What is being asked> Copy, exactly and without additions, every line in the records below from the one holding "Y62M beside target K4, V5 and M8." through the one holding "Designer: The threonine", both ends included.

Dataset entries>
----

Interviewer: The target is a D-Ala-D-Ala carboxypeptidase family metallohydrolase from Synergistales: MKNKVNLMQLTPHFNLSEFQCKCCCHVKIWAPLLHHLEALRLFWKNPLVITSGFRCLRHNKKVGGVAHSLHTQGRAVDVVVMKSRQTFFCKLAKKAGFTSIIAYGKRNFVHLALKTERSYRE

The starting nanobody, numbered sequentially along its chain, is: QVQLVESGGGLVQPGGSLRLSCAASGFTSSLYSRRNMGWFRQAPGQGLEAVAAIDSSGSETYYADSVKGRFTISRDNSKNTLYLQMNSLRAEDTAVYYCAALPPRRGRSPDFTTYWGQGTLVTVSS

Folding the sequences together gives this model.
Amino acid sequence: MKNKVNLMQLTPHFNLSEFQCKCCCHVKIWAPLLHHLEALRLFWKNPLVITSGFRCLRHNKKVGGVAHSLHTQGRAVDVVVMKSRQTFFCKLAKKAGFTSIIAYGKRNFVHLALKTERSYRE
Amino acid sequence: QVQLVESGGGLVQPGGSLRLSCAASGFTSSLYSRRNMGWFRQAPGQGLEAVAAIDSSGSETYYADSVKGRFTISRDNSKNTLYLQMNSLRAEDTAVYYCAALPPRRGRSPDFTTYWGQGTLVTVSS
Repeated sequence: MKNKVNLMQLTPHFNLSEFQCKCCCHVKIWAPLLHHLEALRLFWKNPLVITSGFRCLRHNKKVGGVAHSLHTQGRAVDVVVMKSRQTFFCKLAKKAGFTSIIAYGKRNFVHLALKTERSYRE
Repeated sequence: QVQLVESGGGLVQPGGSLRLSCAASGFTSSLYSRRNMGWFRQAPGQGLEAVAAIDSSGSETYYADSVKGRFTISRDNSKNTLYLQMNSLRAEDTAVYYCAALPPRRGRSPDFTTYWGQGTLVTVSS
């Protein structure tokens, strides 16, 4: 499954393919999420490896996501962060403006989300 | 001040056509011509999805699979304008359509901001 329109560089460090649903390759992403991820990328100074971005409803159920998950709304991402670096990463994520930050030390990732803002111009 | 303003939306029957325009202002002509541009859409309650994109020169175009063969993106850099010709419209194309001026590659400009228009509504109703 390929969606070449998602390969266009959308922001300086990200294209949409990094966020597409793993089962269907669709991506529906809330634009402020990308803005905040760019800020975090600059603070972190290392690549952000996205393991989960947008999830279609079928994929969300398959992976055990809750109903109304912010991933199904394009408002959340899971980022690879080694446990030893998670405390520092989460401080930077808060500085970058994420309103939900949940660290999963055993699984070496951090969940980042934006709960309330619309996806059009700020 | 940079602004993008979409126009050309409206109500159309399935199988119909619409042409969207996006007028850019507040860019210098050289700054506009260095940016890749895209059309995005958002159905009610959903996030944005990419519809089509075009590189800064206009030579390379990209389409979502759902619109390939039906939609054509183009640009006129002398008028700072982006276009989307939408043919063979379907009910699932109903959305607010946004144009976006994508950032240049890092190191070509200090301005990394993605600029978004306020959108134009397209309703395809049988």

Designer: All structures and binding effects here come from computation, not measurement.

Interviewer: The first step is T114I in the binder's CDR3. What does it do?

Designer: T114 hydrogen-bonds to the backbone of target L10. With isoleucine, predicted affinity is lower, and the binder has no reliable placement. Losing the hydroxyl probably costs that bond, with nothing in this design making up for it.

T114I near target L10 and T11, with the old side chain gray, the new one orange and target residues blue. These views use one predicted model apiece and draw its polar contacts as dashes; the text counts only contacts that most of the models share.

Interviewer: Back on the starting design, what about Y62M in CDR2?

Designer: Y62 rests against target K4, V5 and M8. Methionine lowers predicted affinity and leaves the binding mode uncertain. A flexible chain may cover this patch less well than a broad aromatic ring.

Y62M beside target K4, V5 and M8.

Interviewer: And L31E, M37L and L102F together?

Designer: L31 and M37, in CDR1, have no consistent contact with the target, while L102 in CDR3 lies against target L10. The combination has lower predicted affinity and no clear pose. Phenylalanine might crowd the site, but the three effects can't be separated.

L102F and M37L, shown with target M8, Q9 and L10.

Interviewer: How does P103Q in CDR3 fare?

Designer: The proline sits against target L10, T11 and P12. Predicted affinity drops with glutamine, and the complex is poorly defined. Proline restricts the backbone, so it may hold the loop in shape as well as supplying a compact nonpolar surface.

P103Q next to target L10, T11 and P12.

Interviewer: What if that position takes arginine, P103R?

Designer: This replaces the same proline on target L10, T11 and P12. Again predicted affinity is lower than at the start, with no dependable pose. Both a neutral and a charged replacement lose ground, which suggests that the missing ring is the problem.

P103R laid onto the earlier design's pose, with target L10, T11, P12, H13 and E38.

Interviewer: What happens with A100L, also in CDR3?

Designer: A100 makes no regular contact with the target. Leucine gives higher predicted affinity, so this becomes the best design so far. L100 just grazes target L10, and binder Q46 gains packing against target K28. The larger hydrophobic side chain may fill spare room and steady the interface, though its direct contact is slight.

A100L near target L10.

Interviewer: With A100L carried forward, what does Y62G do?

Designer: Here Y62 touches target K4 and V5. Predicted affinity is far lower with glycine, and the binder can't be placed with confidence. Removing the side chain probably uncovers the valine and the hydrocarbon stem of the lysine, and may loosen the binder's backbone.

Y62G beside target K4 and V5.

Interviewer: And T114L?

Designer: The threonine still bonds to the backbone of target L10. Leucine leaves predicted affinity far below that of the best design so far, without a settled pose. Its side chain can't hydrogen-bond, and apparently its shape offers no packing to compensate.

----

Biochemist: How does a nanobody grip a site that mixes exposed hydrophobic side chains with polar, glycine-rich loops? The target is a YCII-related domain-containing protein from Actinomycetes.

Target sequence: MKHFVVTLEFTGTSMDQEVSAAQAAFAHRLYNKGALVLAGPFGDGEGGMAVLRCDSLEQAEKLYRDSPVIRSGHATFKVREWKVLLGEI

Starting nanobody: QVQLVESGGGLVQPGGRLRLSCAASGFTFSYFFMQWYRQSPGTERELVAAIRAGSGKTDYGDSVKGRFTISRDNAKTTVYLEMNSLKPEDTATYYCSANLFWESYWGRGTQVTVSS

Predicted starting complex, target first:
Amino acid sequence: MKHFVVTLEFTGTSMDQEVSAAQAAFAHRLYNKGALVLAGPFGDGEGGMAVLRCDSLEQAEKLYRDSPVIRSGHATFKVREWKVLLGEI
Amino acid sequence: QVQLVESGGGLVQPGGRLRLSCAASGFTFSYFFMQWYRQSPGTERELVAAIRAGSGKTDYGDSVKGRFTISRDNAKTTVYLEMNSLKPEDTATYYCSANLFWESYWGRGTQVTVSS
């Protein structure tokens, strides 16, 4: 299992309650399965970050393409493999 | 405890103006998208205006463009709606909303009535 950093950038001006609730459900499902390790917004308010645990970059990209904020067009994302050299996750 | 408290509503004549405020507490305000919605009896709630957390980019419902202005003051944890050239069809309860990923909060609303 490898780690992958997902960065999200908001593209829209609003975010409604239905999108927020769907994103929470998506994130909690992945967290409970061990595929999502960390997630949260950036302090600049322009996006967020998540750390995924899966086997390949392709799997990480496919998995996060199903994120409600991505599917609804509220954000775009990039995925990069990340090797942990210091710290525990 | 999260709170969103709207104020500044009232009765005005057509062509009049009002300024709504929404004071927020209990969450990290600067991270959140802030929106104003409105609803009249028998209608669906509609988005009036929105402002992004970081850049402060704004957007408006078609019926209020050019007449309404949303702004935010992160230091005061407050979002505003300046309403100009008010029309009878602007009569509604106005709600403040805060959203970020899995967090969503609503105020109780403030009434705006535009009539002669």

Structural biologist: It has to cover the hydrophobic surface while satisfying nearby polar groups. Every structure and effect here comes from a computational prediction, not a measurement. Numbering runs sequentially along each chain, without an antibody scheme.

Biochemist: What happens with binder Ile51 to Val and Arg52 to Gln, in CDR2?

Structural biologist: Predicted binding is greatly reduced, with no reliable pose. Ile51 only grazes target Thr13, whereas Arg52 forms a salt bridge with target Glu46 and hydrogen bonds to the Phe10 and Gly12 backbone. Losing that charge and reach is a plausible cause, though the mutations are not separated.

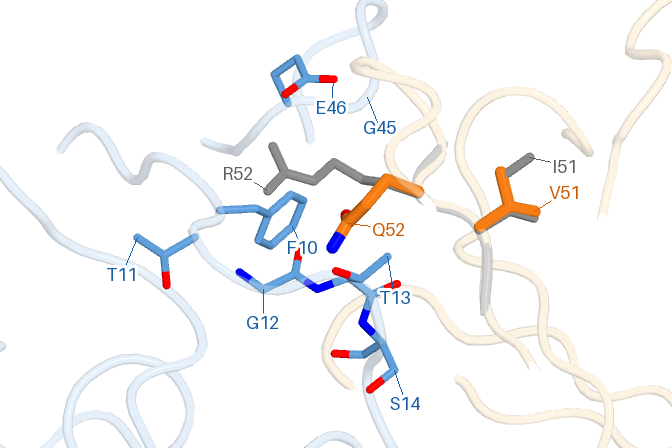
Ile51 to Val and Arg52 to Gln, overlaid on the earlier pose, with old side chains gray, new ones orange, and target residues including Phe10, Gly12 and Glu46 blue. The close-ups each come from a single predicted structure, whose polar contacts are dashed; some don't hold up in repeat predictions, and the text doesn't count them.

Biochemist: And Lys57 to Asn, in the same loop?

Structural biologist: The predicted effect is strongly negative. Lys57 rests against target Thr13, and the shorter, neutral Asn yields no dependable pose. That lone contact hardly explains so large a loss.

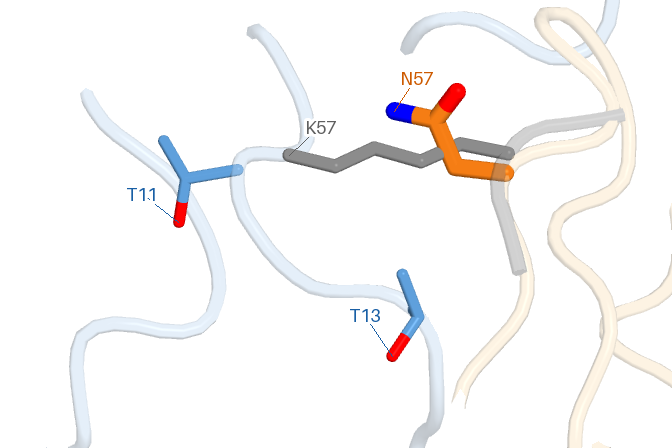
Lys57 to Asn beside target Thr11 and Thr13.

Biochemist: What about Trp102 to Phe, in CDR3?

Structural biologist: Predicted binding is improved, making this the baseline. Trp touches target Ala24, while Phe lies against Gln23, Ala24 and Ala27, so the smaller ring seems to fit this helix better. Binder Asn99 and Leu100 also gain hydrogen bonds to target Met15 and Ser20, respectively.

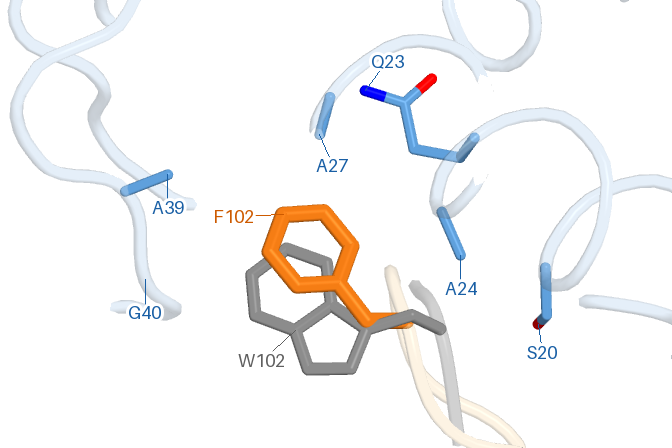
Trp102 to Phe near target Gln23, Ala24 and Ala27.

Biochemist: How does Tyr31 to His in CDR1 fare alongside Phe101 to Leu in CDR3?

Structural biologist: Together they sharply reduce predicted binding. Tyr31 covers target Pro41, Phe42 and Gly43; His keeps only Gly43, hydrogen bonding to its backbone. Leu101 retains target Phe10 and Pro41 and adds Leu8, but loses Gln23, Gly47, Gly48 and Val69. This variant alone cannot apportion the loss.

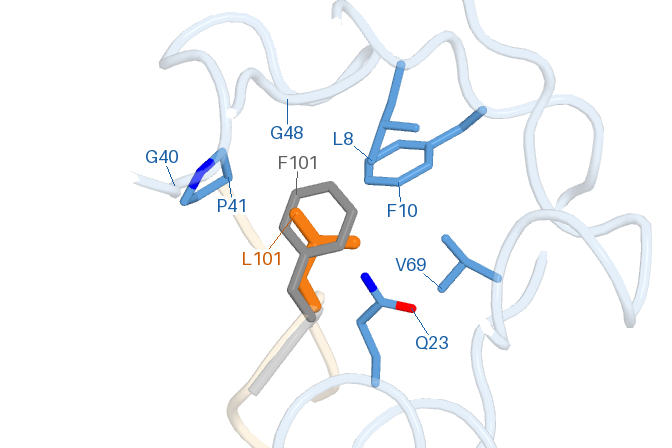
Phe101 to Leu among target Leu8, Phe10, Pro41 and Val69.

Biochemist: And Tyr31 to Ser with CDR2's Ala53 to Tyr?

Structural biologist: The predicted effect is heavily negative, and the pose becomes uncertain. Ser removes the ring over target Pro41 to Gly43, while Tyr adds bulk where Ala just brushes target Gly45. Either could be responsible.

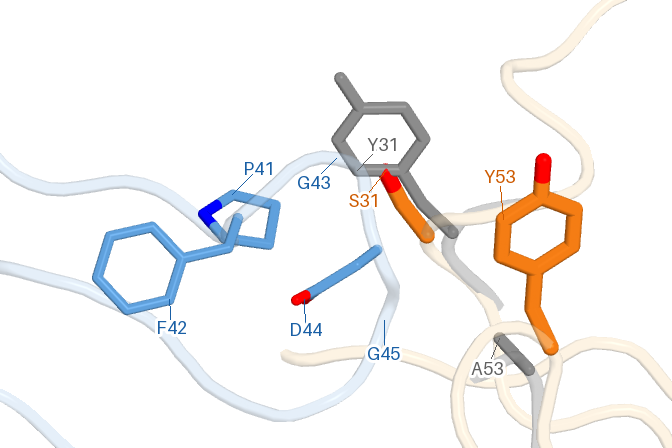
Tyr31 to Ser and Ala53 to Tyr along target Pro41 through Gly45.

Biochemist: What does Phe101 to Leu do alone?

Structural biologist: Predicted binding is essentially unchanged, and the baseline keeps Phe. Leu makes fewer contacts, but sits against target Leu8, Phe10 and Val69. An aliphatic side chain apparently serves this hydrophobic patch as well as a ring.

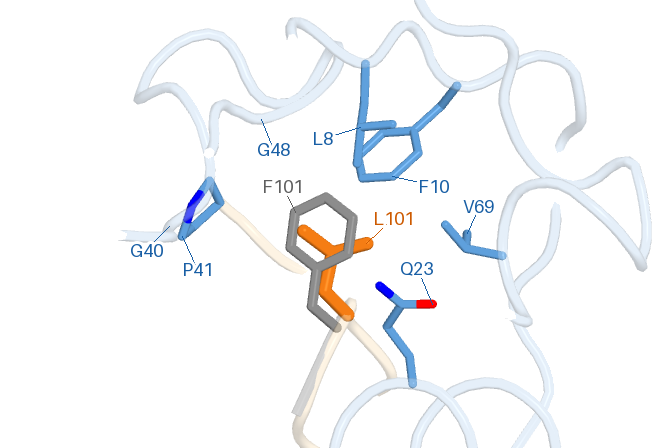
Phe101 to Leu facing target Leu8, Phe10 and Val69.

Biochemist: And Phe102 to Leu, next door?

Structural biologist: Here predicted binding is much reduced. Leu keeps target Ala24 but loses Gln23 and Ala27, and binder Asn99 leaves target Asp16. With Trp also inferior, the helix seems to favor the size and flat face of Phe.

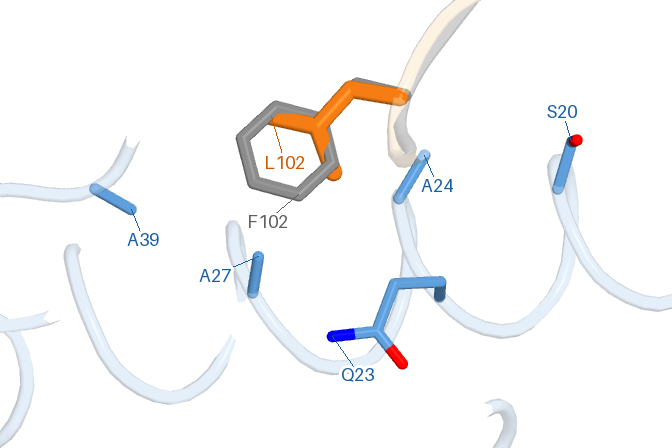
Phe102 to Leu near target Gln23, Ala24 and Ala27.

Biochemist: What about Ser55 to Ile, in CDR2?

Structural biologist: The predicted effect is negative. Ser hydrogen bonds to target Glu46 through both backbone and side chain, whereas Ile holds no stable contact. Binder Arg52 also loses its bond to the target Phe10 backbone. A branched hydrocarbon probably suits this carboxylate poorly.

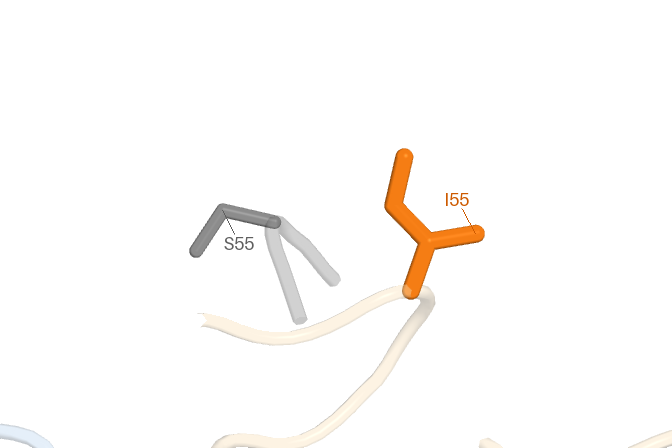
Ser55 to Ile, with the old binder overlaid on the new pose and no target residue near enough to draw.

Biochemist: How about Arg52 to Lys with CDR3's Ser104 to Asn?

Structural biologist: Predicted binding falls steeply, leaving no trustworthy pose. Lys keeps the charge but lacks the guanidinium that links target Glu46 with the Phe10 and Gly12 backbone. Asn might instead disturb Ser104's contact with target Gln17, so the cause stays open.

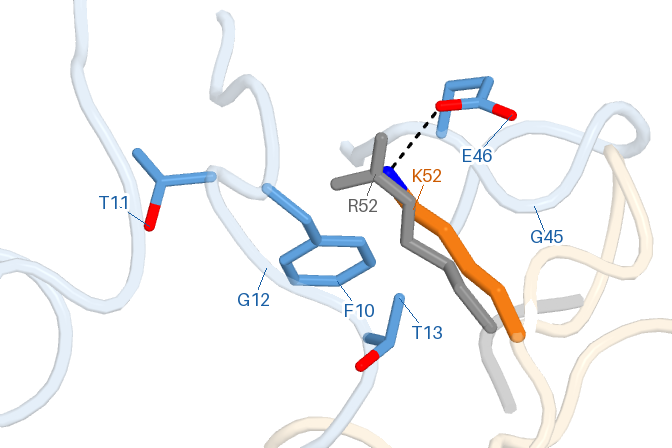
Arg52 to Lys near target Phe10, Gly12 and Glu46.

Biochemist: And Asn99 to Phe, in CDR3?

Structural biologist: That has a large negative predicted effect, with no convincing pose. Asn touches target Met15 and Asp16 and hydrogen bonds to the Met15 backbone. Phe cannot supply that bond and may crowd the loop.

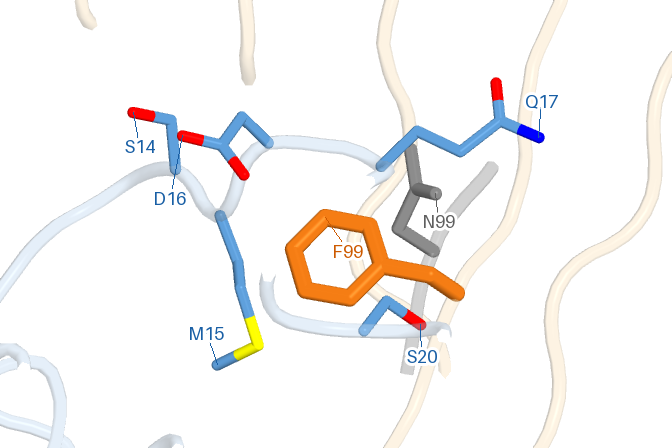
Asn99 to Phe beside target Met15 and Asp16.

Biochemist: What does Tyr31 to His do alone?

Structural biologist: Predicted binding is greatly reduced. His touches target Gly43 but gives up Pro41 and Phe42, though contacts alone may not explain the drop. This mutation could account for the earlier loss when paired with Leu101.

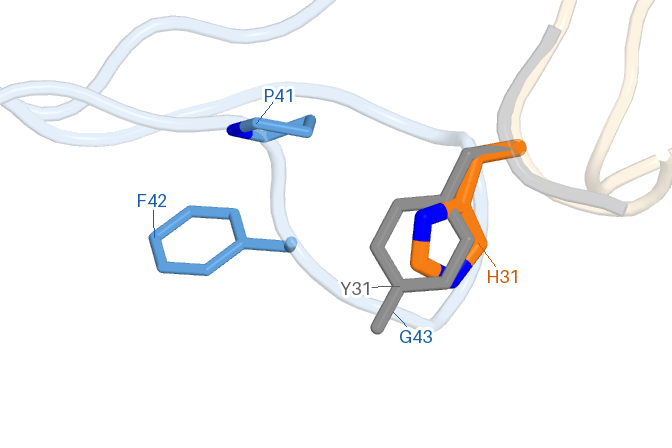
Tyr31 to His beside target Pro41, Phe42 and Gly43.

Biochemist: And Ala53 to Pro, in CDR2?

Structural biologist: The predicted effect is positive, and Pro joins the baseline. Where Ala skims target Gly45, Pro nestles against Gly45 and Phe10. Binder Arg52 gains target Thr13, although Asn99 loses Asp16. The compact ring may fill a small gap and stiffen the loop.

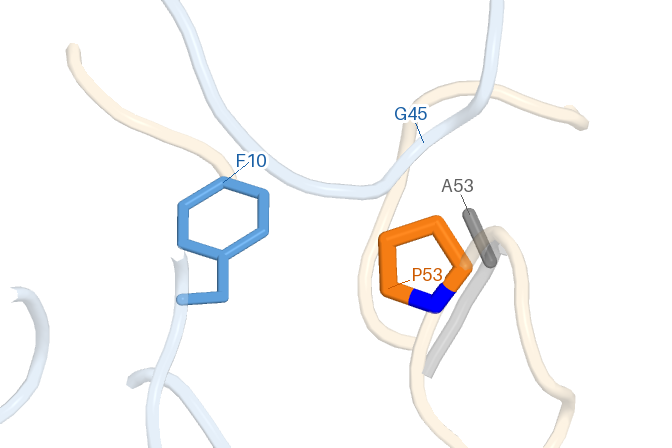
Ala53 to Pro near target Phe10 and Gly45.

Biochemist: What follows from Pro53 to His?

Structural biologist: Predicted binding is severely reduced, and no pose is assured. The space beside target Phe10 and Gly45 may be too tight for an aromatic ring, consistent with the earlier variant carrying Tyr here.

----

Written reply>
Y62M beside target K4, V5 and M8.

Interviewer: And L31E, M37L and L102F together?

Designer: L31 and M37, in CDR1, have no consistent contact with the target, while L102 in CDR3 lies against target L10. The combination has lower predicted affinity and no clear pose. Phenylalanine might crowd the site, but the three effects can't be separated.

L102F and M37L, shown with target M8, Q9 and L10.

Interviewer: How does P103Q in CDR3 fare?

Designer: The proline sits against target L10, T11 and P12. Predicted affinity drops with glutamine, and the complex is poorly defined. Proline restricts the backbone, so it may hold the loop in shape as well as supplying a compact nonpolar surface.

P103Q next to target L10, T11 and P12.

Interviewer: What if that position takes arginine, P103R?

Designer: This replaces the same proline on target L10, T11 and P12. Again predicted affinity is lower than at the start, with no dependable pose. Both a neutral and a charged replacement lose ground, which suggests that the missing ring is the problem.

P103R laid onto the earlier design's pose, with target L10, T11, P12, H13 and E38.

Interviewer: What happens with A100L, also in CDR3?

Designer: A100 makes no regular contact with the target. Leucine gives higher predicted affinity, so this becomes the best design so far. L100 just grazes target L10, and binder Q46 gains packing against target K28. The larger hydrophobic side chain may fill spare room and steady the interface, though its direct contact is slight.

A100L near target L10.

Interviewer: With A100L carried forward, what does Y62G do?

Designer: Here Y62 touches target K4 and V5. Predicted affinity is far lower with glycine, and the binder can't be placed with confidence. Removing the side chain probably uncovers the valine and the hydrocarbon stem of the lysine, and may loosen the binder's backbone.

Y62G beside target K4 and V5.

Interviewer: And T114L?

Designer: The threonine still bonds to the backbone of target L10. Leucine leaves predicted affinity far below that of the best design so far, without a settled pose. Its side chain can't hydrogen-bond, and apparently its shape offers no packing to compensate.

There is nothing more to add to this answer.